- Listed entries:
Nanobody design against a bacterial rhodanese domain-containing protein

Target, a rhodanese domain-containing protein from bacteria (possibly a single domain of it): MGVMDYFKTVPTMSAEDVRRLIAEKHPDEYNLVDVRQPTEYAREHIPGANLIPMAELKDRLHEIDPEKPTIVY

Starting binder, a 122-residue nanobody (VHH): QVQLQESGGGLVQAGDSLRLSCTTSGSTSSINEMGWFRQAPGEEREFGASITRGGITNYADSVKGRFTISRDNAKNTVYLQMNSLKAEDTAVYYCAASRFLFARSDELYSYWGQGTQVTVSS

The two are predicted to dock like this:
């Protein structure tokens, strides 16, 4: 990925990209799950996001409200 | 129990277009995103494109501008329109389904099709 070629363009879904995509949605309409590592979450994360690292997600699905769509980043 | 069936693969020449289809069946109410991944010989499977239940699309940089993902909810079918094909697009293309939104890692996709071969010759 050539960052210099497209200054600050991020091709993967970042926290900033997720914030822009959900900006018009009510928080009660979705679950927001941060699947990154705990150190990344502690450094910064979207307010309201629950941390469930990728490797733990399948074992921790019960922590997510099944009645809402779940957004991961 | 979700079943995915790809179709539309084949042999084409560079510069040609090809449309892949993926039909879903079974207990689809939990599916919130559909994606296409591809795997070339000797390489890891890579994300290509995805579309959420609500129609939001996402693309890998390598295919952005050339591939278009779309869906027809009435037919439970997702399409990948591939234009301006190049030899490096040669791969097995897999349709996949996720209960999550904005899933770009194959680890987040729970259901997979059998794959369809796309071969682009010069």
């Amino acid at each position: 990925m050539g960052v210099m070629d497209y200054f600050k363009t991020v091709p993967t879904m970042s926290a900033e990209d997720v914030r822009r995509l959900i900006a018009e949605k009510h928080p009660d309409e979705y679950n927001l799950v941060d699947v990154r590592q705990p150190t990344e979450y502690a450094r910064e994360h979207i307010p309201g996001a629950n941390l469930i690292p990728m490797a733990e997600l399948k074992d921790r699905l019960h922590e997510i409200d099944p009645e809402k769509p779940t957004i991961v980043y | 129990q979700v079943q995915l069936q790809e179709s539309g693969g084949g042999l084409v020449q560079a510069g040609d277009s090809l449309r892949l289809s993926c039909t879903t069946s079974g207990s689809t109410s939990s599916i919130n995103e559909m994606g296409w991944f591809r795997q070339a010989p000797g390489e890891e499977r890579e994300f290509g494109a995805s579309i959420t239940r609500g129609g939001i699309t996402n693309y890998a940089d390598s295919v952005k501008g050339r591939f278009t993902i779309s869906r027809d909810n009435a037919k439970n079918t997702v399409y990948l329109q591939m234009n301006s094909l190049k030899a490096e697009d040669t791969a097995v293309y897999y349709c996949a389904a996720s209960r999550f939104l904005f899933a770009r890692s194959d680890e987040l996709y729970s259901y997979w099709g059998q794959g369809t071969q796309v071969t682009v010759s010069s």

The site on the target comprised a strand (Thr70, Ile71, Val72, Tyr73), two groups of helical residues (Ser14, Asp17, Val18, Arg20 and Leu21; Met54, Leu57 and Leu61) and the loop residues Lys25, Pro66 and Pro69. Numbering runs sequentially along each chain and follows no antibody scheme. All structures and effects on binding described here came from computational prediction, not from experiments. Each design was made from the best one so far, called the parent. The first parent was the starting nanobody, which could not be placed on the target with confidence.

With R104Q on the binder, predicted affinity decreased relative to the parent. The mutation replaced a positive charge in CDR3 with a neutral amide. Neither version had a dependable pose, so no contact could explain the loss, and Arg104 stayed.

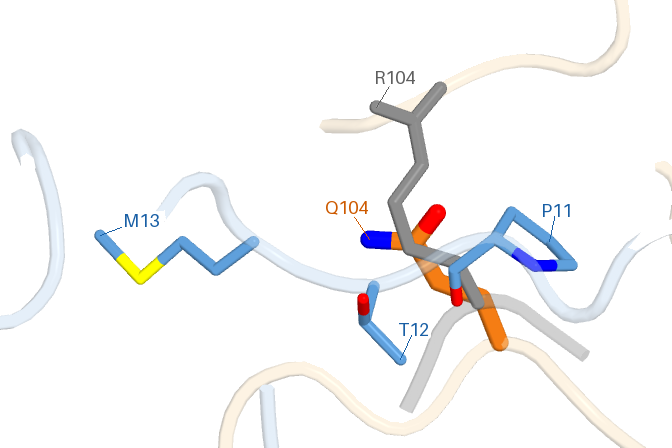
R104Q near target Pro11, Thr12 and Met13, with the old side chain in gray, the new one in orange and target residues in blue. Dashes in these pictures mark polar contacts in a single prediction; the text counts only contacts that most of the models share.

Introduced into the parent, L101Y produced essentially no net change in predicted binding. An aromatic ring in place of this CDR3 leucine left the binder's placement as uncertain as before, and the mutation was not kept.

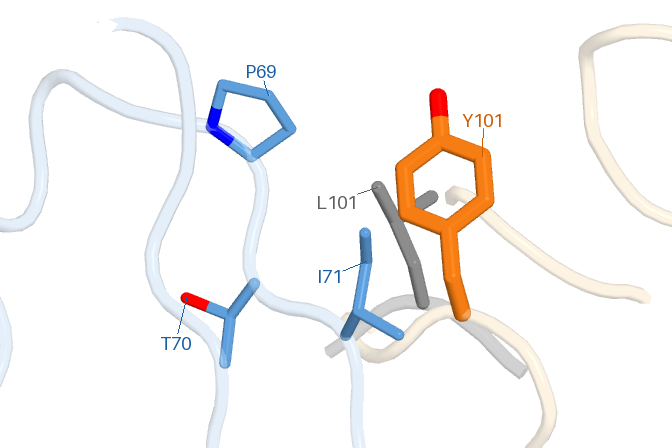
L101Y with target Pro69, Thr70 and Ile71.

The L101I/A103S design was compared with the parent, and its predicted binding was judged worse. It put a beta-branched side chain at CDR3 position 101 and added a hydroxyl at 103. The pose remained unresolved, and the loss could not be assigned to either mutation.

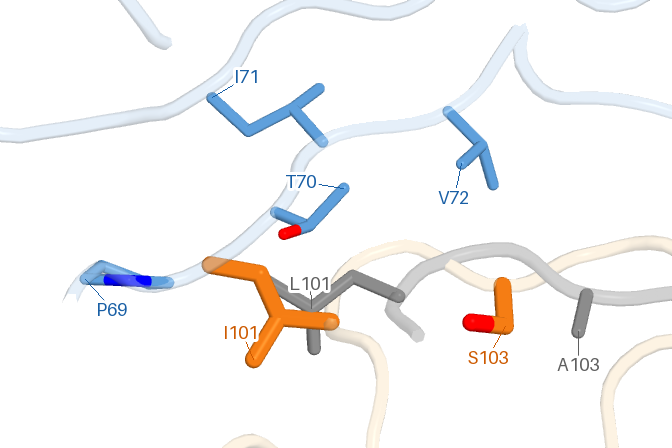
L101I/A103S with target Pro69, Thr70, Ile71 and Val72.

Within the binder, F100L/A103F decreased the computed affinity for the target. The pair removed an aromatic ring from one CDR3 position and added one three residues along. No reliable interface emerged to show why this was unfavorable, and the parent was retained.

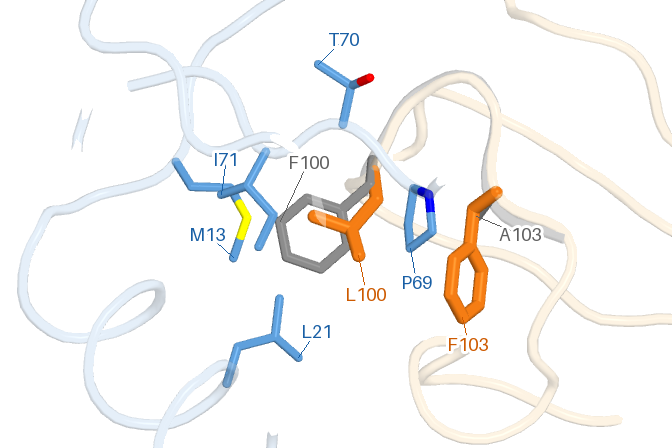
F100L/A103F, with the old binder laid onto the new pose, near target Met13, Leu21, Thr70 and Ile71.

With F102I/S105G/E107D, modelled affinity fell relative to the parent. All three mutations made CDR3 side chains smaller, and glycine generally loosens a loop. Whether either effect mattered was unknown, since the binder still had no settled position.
--
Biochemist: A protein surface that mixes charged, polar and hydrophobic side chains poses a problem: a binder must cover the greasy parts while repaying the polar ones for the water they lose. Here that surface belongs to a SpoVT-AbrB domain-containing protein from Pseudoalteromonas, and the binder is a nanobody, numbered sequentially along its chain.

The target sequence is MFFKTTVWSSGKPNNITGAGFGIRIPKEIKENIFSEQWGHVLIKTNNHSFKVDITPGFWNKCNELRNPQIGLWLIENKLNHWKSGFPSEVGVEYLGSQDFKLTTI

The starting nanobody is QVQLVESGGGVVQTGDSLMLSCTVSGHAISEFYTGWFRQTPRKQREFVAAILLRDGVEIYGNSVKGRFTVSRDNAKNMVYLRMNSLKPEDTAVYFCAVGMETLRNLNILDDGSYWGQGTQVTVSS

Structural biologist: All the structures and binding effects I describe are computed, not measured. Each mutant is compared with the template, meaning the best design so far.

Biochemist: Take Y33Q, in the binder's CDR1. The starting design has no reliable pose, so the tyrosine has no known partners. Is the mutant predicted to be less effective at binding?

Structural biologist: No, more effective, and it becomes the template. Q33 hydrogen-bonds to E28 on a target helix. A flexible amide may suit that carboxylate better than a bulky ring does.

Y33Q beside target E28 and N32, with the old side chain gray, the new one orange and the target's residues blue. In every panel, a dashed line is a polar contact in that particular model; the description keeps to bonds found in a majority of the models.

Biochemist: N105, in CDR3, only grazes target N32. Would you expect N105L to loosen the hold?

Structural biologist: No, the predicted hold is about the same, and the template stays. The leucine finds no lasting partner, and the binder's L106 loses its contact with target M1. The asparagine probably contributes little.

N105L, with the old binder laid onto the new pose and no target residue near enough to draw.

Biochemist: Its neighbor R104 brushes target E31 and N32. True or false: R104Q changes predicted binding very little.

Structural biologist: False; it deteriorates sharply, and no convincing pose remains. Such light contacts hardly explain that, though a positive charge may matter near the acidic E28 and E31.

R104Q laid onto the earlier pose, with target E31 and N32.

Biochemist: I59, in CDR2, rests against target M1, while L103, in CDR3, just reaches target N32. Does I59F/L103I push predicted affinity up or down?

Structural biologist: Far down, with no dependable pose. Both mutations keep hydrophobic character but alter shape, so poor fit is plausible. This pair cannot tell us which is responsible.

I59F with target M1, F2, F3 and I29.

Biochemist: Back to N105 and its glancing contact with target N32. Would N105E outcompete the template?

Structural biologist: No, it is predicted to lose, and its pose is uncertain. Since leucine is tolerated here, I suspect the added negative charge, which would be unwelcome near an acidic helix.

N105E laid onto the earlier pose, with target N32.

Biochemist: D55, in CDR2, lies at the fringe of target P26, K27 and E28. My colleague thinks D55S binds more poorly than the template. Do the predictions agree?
---
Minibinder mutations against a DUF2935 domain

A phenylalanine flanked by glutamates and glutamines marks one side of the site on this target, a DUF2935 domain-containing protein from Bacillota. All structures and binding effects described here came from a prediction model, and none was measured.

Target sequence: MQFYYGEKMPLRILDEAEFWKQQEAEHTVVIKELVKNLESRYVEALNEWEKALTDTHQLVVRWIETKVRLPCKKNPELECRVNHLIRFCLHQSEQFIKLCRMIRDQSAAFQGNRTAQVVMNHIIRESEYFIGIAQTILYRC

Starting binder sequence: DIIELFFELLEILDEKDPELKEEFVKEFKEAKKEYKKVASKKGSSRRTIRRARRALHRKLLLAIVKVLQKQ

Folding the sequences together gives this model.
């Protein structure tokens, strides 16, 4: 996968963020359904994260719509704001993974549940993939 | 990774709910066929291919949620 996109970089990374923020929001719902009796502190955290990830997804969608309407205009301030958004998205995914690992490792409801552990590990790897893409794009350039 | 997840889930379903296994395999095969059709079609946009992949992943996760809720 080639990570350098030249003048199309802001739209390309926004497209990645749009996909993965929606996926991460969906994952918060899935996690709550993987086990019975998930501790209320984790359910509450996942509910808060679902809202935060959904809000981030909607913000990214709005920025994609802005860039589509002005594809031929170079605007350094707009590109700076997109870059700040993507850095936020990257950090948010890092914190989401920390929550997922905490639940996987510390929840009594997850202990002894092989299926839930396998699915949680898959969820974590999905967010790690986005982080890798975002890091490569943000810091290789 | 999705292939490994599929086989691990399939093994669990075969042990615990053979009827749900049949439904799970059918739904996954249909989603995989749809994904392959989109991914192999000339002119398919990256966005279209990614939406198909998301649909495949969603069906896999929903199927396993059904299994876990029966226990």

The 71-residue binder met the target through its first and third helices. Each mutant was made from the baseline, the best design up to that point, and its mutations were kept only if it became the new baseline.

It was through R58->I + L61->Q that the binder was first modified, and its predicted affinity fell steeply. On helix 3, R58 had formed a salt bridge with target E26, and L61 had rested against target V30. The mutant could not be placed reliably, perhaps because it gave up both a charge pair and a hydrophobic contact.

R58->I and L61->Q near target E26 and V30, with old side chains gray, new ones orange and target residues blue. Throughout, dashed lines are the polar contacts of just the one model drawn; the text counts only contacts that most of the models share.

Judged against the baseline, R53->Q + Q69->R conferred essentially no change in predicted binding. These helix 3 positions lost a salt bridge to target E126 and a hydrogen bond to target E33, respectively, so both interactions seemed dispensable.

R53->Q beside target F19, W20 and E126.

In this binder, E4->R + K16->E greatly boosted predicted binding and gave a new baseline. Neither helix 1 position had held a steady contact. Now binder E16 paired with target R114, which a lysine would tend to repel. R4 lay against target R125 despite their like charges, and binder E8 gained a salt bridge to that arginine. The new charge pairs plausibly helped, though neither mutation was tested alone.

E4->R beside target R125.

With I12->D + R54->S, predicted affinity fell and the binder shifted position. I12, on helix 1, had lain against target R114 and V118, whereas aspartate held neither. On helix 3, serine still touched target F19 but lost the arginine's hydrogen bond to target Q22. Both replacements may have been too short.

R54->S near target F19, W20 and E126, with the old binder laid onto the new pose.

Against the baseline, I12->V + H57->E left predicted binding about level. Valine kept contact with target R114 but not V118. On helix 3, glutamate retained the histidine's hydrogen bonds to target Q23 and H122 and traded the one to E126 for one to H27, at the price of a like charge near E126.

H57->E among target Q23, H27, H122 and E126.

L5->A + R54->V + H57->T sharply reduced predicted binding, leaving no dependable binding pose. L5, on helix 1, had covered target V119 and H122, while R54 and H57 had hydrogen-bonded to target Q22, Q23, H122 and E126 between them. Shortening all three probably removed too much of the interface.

- What to do: Taking the records above line by line, count those that hold the word "down"; the number is the entire answer.

- Worked solution: 2